Nothing but the lines holding the string "falls" should appear in the answer. Copy them from the entries.
*** Material to process ***
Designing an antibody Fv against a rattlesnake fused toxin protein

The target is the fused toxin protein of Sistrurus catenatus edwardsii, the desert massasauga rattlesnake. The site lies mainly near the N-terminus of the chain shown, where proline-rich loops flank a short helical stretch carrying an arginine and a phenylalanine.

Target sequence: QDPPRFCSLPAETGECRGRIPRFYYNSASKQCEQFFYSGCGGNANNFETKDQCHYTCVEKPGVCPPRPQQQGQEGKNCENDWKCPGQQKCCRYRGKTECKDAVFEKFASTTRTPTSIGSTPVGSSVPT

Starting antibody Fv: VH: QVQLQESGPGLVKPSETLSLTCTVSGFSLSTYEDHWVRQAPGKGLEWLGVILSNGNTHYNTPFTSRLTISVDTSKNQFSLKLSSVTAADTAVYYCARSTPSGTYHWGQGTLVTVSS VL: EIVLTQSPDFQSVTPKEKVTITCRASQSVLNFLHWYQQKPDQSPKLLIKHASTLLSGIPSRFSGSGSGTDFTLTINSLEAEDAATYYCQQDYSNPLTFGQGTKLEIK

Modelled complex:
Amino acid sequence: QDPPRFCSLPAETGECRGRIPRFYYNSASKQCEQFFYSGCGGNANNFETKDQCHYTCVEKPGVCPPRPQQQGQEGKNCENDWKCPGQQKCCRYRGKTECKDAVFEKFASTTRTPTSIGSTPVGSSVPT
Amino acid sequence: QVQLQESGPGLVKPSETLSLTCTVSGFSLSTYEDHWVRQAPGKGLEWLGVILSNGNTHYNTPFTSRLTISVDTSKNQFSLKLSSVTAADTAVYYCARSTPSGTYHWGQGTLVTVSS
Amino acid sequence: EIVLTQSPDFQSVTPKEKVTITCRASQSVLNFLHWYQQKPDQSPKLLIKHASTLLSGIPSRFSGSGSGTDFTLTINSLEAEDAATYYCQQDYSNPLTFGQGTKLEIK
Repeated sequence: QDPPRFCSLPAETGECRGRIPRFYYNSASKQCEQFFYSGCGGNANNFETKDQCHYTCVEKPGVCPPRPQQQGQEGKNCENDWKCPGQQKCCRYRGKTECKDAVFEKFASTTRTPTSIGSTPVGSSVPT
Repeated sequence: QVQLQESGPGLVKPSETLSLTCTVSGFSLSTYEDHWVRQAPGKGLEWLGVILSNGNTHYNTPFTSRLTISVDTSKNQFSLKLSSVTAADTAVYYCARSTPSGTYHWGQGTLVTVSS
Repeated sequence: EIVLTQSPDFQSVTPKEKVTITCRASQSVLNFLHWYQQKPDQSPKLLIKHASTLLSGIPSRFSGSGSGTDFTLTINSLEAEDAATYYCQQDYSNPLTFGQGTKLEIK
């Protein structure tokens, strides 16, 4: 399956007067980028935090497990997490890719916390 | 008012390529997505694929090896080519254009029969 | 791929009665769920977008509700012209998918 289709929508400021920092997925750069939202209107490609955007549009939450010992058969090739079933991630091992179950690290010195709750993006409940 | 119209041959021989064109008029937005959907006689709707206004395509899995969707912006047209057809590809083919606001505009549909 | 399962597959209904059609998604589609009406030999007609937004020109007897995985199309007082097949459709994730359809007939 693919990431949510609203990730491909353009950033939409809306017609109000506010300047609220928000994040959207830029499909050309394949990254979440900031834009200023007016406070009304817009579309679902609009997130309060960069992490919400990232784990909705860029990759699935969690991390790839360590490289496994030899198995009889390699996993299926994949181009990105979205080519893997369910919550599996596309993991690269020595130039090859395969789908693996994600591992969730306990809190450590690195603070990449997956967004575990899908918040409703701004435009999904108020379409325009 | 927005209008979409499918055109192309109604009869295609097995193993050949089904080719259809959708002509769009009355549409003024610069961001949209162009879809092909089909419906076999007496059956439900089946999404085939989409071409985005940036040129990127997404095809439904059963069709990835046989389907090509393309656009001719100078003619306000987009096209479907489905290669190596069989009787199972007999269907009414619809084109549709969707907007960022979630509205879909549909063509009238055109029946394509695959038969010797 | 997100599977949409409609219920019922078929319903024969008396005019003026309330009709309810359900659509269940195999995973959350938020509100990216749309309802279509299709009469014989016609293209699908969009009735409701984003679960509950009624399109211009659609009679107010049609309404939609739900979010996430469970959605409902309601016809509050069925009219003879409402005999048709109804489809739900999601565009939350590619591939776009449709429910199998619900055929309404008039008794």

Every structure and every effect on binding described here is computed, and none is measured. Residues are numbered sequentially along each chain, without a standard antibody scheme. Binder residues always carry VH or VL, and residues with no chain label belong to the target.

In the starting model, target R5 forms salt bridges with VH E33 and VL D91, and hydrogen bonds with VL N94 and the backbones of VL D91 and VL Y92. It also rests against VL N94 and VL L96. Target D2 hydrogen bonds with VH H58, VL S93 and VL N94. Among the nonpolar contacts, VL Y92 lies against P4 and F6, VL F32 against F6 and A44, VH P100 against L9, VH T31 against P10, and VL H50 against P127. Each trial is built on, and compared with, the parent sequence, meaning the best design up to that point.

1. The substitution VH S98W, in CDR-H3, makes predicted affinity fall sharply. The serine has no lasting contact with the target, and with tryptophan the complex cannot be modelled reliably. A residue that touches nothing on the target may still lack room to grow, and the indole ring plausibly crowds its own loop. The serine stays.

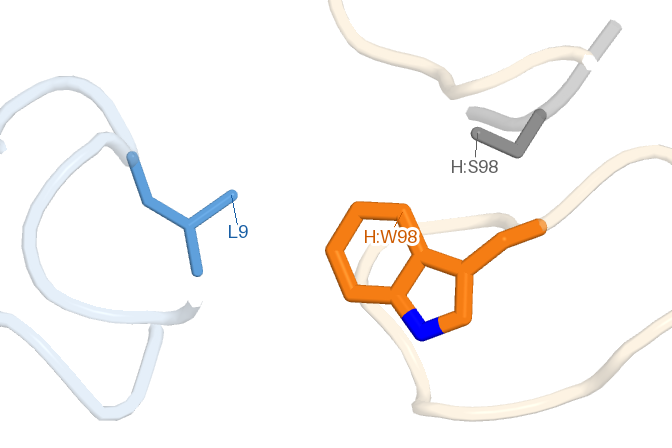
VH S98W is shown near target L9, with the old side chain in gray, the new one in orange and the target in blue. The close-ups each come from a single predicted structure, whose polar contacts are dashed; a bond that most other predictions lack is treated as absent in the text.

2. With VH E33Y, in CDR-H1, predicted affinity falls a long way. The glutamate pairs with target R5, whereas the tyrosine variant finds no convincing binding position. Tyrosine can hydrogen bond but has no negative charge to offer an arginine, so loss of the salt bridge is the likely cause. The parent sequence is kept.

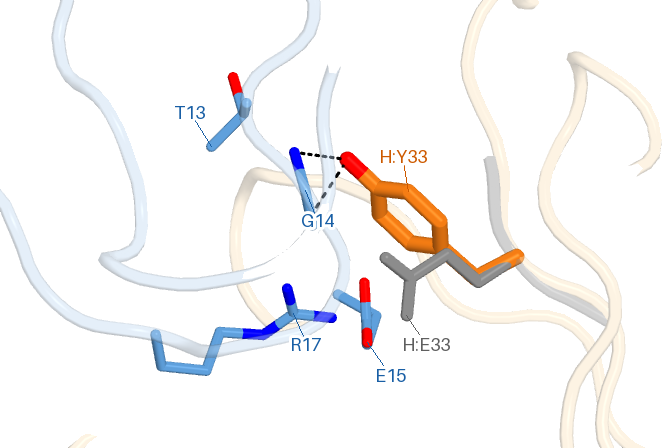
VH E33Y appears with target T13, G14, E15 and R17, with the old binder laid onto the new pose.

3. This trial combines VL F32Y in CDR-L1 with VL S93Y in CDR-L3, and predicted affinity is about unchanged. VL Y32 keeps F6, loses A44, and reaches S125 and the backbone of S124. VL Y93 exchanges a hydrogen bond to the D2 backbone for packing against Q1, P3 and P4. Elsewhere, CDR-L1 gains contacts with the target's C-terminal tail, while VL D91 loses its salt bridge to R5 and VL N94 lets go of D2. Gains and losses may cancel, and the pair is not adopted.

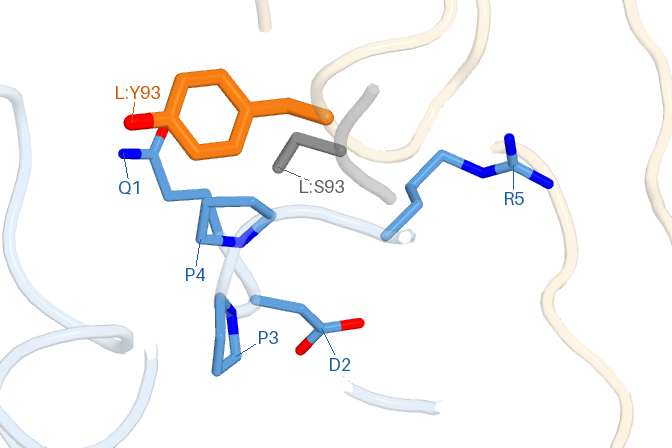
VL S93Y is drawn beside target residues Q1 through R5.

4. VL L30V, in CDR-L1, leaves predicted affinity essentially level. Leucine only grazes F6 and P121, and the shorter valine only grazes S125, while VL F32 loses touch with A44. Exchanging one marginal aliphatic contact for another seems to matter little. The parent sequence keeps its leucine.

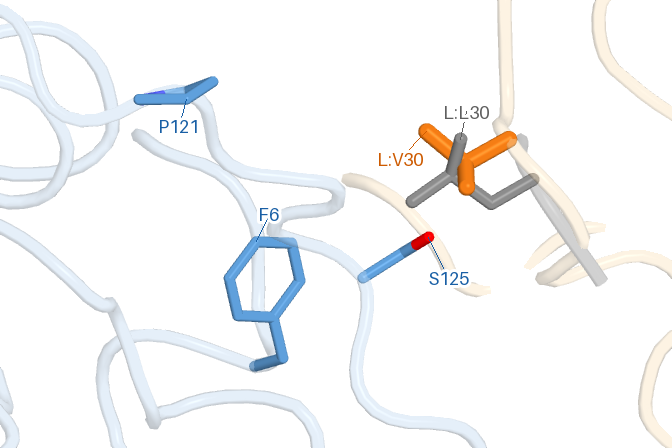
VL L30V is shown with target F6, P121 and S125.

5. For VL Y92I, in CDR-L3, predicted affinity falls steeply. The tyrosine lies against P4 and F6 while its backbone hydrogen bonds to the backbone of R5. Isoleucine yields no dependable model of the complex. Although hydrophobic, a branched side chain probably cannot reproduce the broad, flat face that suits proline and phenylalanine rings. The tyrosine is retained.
*** End of Material to process ***
### Response to the exercise
2. With VH E33Y, in CDR-H1, predicted affinity falls a long way. The glutamate pairs with target R5, whereas the tyrosine variant finds no convincing binding position. Tyrosine can hydrogen bond but has no negative charge to offer an arginine, so loss of the salt bridge is the likely cause. The parent sequence is kept.
5. For VL Y92I, in CDR-L3, predicted affinity falls steeply. The tyrosine lies against P4 and F6 while its backbone hydrogen bonds to the backbone of R5. Isoleucine yields no dependable model of the complex. Although hydrophobic, a branched side chain probably cannot reproduce the broad, flat face that suits proline and phenylalanine rings. The tyrosine is retained.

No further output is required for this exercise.